Although the new study calls for renewed attention to tackle existing conditions of terrestrial extraction and processing of metals, it also states that there are important prospects of cobalt and nickel on the continental shelf within states’ Exclusive Economic Zones as well as on the outer continental shelf regions.
Within international waters, metallic nodules found in the vast Clarion-Clipperton Zone of the Pacific as well as in cobalt and tellurium crusts, found in seamounts worldwide, provide some of the richest deposits of metals for green technologies.
But minerals in more pristine and distinctive ecosystems near hydrothermal vents should remain off-limits for mineral extraction for the foreseeable future, the researchers add.
Morgan Bazilian, Professor, and Director of the Payne Institute for Public Policy, Colorado School of Mines, said: “As the global energy landscape changes, it is becoming more mineral and metal intensive. Thus, the sustainability and security of material supply chains is essential to supporting the energy transition. How we shape that pathway will have important consequences for everything from the environment, to development, and geopolitics.”
The study’s authors also recommend:
Enhance and coordinate international agreements on responsible mining and traceability in order to establish mineral supply justice.
Greatly expand the recycling and reuse of rare minerals to extend the lifetimes of products and stretch out reserves.
Diversify mineral supply scale to incorporate both small and large-scale operations while allowing miners to have control over mineral revenue through stronger benefit-sharing mechanisms and access to markets.

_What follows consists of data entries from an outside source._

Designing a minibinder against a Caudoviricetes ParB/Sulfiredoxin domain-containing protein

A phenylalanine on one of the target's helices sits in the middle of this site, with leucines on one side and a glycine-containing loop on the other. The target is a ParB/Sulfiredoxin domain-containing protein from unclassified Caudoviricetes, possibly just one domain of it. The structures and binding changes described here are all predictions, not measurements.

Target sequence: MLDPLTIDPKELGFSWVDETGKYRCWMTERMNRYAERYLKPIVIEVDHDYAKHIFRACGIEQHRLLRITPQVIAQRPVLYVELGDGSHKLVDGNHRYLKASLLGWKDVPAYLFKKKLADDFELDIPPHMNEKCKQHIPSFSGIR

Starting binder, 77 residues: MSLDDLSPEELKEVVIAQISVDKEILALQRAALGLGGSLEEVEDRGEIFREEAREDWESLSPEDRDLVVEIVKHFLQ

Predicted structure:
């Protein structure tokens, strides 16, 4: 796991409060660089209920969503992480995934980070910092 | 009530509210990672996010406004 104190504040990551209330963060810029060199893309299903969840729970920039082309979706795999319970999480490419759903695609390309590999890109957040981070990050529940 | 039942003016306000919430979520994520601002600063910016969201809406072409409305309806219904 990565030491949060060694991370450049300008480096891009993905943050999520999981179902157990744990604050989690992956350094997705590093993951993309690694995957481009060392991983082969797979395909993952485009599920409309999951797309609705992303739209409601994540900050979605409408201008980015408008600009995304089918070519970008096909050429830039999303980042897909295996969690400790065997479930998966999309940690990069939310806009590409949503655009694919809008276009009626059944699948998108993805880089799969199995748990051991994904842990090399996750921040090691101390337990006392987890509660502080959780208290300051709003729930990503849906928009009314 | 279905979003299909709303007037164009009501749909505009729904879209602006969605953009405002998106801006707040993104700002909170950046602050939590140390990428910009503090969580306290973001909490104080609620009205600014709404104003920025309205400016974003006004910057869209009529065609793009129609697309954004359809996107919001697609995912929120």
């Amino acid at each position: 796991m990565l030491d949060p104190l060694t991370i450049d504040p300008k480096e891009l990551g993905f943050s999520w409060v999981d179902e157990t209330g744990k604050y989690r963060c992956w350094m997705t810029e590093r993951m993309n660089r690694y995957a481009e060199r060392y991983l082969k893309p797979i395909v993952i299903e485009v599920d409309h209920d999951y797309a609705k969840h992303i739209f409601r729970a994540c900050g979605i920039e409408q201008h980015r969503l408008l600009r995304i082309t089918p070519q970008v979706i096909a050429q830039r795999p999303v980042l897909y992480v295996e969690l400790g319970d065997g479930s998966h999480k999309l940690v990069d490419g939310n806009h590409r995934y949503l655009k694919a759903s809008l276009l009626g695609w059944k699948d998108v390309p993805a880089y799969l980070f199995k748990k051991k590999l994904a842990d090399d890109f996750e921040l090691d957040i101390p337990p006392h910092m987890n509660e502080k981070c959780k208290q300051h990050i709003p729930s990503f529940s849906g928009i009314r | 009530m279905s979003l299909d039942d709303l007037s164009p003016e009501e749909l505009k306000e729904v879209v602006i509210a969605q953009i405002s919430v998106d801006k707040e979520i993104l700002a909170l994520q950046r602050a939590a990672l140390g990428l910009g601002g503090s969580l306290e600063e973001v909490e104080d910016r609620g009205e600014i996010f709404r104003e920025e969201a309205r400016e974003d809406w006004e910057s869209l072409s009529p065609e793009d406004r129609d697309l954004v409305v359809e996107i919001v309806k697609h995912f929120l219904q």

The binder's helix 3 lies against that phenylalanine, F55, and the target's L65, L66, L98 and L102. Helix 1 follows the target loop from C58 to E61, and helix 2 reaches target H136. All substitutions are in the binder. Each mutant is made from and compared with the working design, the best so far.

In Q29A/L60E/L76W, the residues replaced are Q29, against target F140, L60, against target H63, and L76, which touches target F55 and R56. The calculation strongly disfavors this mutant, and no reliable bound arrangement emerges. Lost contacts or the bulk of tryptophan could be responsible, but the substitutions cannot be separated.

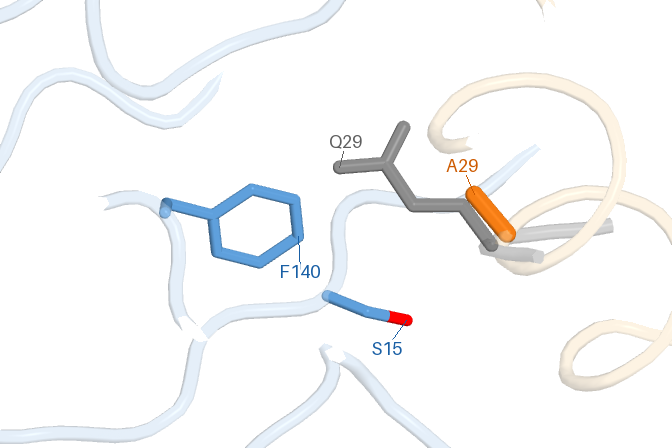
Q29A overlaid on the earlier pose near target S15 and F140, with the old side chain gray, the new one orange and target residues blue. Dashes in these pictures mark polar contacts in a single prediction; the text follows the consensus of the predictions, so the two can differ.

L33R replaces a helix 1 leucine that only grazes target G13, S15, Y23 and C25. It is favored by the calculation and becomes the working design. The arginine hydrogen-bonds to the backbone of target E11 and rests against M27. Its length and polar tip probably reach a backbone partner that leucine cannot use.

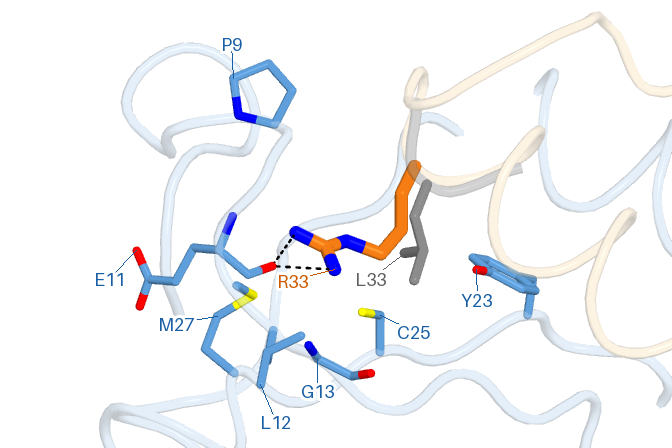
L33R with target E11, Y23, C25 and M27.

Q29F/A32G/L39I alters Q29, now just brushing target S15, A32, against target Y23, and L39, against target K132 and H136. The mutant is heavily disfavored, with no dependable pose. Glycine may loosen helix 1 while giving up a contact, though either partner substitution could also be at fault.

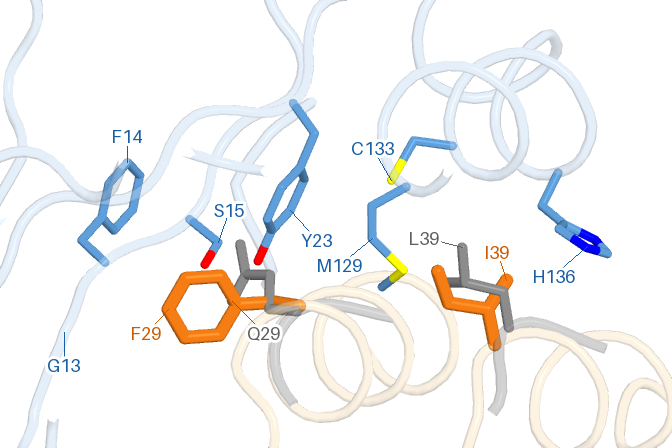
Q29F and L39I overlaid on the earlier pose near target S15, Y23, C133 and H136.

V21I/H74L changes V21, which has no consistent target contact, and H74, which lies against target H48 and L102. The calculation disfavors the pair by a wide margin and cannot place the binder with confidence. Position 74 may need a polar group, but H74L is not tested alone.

Focus development donor policies to recognize the livelihood potential of mining in areas of extreme poverty rather than just regulating the sector for tax revenues.
Stipulate stronger Extended Producer Responsibility for products that use valuable rare minerals. This can ensure that responsibility for the entire lifespan of a product including at the end of its usefulness shifts from users or waste managers to major producers such as Apple, Samsung, and Toshiba.
Materials security of essential minerals and metals to be actively incorporated into formal climate planning including establishing a list of “critical minerals” for energy security (which is already done to some degree by the European Union and United States).
Saleem Ali, Blue and Gold Distinguished Professor of Energy and the Environment at the University of Delaware said:
“Our analysis is aimed at galvanizing international policy-makers to include mineral supply concerns for green technologies in climate change negotiations. We need to build on the resolution on mineral governance passed at the United Nations Environment Assembly in 2019 and operationalize a clear action plan on supply chain security for a low carbon transition.”
Benoit Nemery, Emeritus Professor at the Centre for Environment and Health at KU Leuven, said: “Let’s not achieve a low-carbon future at the expense of mineworkers and public health.”
Factfile — The expected rising demands for a decarbonized future
Between 2015 and 2050, the global EV stock needs to jump from 1.2 million light-duty passenger cars to 965 million passenger cars.
For the same period, battery storage capacity needs to climb from 0.5 gigawatt-hour (GWh) to 12,380 GWh while the amount of installed solar photovoltaic capacity must rise from 223 GW to more than 7100 GW.
Another research study has predicted increases in demand for materials for EV batteries of 87,000%, 1000% for wind power, and 3000% for solar cells and photovoltaics between 2015 and 2060.